In the end, however, the burnt or partly burnt uranium charge will have to be removed from the reactor and fresh charge, fresh fuel will have to be added. What will become of the fission products at this time?
During protracted operation of a reactor most of the short-lived fission products decay. Those with longer lives accumulate. The discharge of the reactor is strongly radioactive, and it will remain radioactive for many years. One certainly must not dispose of this radioactive waste in a careless manner. There are, however, many ways in which one can store such waste with reasonable safety.
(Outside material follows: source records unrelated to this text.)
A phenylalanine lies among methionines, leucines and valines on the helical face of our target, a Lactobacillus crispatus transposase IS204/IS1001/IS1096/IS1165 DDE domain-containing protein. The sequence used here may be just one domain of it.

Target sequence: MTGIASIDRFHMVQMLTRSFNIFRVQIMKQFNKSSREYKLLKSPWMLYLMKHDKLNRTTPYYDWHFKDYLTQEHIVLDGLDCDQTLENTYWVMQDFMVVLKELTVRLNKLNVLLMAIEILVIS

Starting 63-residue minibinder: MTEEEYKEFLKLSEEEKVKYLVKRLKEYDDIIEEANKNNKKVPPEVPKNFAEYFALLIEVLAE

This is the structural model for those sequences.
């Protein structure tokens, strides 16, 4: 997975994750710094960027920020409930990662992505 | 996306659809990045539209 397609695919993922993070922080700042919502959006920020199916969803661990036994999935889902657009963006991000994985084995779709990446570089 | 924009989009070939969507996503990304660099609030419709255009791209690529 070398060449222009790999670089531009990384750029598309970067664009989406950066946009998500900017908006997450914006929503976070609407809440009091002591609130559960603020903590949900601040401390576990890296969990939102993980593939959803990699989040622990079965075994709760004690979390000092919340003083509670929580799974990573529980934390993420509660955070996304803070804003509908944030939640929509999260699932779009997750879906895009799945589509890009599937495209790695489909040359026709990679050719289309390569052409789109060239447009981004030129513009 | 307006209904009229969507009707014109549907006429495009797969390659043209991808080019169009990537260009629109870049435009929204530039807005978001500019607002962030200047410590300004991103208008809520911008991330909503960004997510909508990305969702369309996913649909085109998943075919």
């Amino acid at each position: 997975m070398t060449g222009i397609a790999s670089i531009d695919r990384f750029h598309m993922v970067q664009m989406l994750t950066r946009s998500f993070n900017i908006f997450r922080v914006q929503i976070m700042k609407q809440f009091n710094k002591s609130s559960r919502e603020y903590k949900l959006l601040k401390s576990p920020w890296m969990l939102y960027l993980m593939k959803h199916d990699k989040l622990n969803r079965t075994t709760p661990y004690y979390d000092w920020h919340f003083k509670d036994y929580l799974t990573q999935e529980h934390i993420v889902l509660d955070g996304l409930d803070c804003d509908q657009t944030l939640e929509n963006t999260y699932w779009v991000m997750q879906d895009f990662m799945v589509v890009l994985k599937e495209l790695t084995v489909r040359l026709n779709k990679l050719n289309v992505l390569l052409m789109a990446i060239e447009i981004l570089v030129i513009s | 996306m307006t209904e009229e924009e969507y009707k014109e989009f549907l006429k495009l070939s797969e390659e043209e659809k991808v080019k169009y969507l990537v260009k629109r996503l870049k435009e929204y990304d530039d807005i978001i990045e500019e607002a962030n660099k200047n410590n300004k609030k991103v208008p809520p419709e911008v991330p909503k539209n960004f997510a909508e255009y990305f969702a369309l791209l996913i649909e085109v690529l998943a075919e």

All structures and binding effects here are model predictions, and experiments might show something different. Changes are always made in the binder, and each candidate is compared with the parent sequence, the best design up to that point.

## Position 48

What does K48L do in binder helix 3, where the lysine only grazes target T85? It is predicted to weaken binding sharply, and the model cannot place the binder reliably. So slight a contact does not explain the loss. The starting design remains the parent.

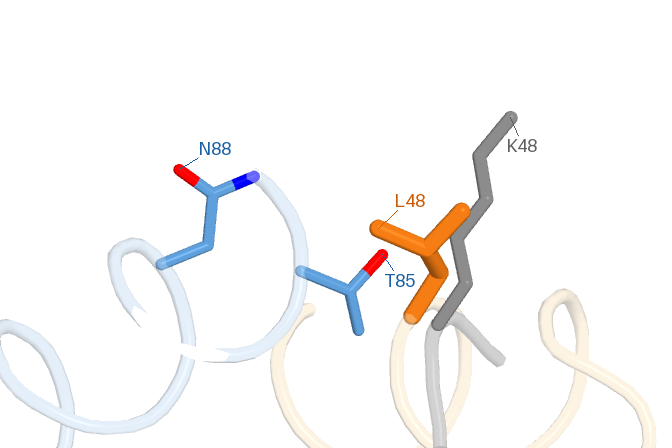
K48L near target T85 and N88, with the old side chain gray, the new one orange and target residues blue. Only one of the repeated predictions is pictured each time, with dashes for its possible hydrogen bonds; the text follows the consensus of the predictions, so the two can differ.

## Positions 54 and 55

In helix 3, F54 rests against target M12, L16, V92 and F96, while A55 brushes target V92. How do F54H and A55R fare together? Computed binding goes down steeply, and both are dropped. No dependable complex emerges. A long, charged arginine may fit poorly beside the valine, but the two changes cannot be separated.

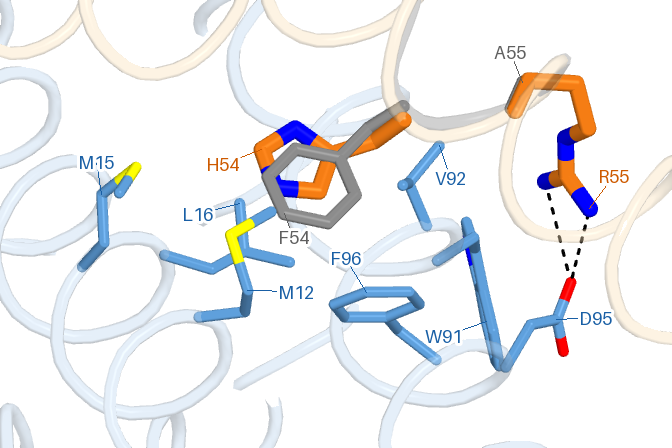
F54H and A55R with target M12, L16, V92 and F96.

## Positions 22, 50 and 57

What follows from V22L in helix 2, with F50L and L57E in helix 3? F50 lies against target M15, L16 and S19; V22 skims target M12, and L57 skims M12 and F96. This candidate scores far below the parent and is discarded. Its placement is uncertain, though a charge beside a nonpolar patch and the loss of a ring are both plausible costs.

One can deposit the radioactive material in well-built underground tanks. One can concentrate the activity, imprison it in concrete blocks, and deposit it at the bottom of the ocean. If one is very much worried he might even put the radioactivity in rockets and let it decay harmlessly in outer space. These procedures will cost money and will add to the expense of nuclear energy.
It would be far better if we could find a way in which the radioactive by-products could be made to serve a useful and safe purpose. Some of the by-products can be used and have been used. These uses are connected with some hazards. Furthermore, only a small fraction of the fission products have found good employment up to the present. But the importance of fission products is growing.
We are using them in research. A radioactive isotope imitates the behavior of its non-active brother in all chemical reactions and in all the intricate processes in which matter changes its form inside a living body. Furthermore a radioactive substance can be detected with the greatest ease. It can be found in a concentration which is less than a millionth of a safe radiation dose. What the microscope has been in the exploration of the structure of organisms, the radioactive elements may become in the understanding of the chemical functioning of living matter.
With better understanding there comes the possibility of using radioactive by-products for diagnosis. As with the medical use of X-rays the possible small damage due to radiation exposure should be regarded as the price for the help we can get from early and correct recognition of diseases.
In the treatment of patients, particularly in the case of persons stricken by cancer, radioactive destruction of the diseased tissue is often preferable to the use of the surgeon’s knife. Such radioactive treatment is new. There is much room for improvement. Appropriate use of radioactive substances for this purpose may become a far more powerful tool and much more widespread than it is at present.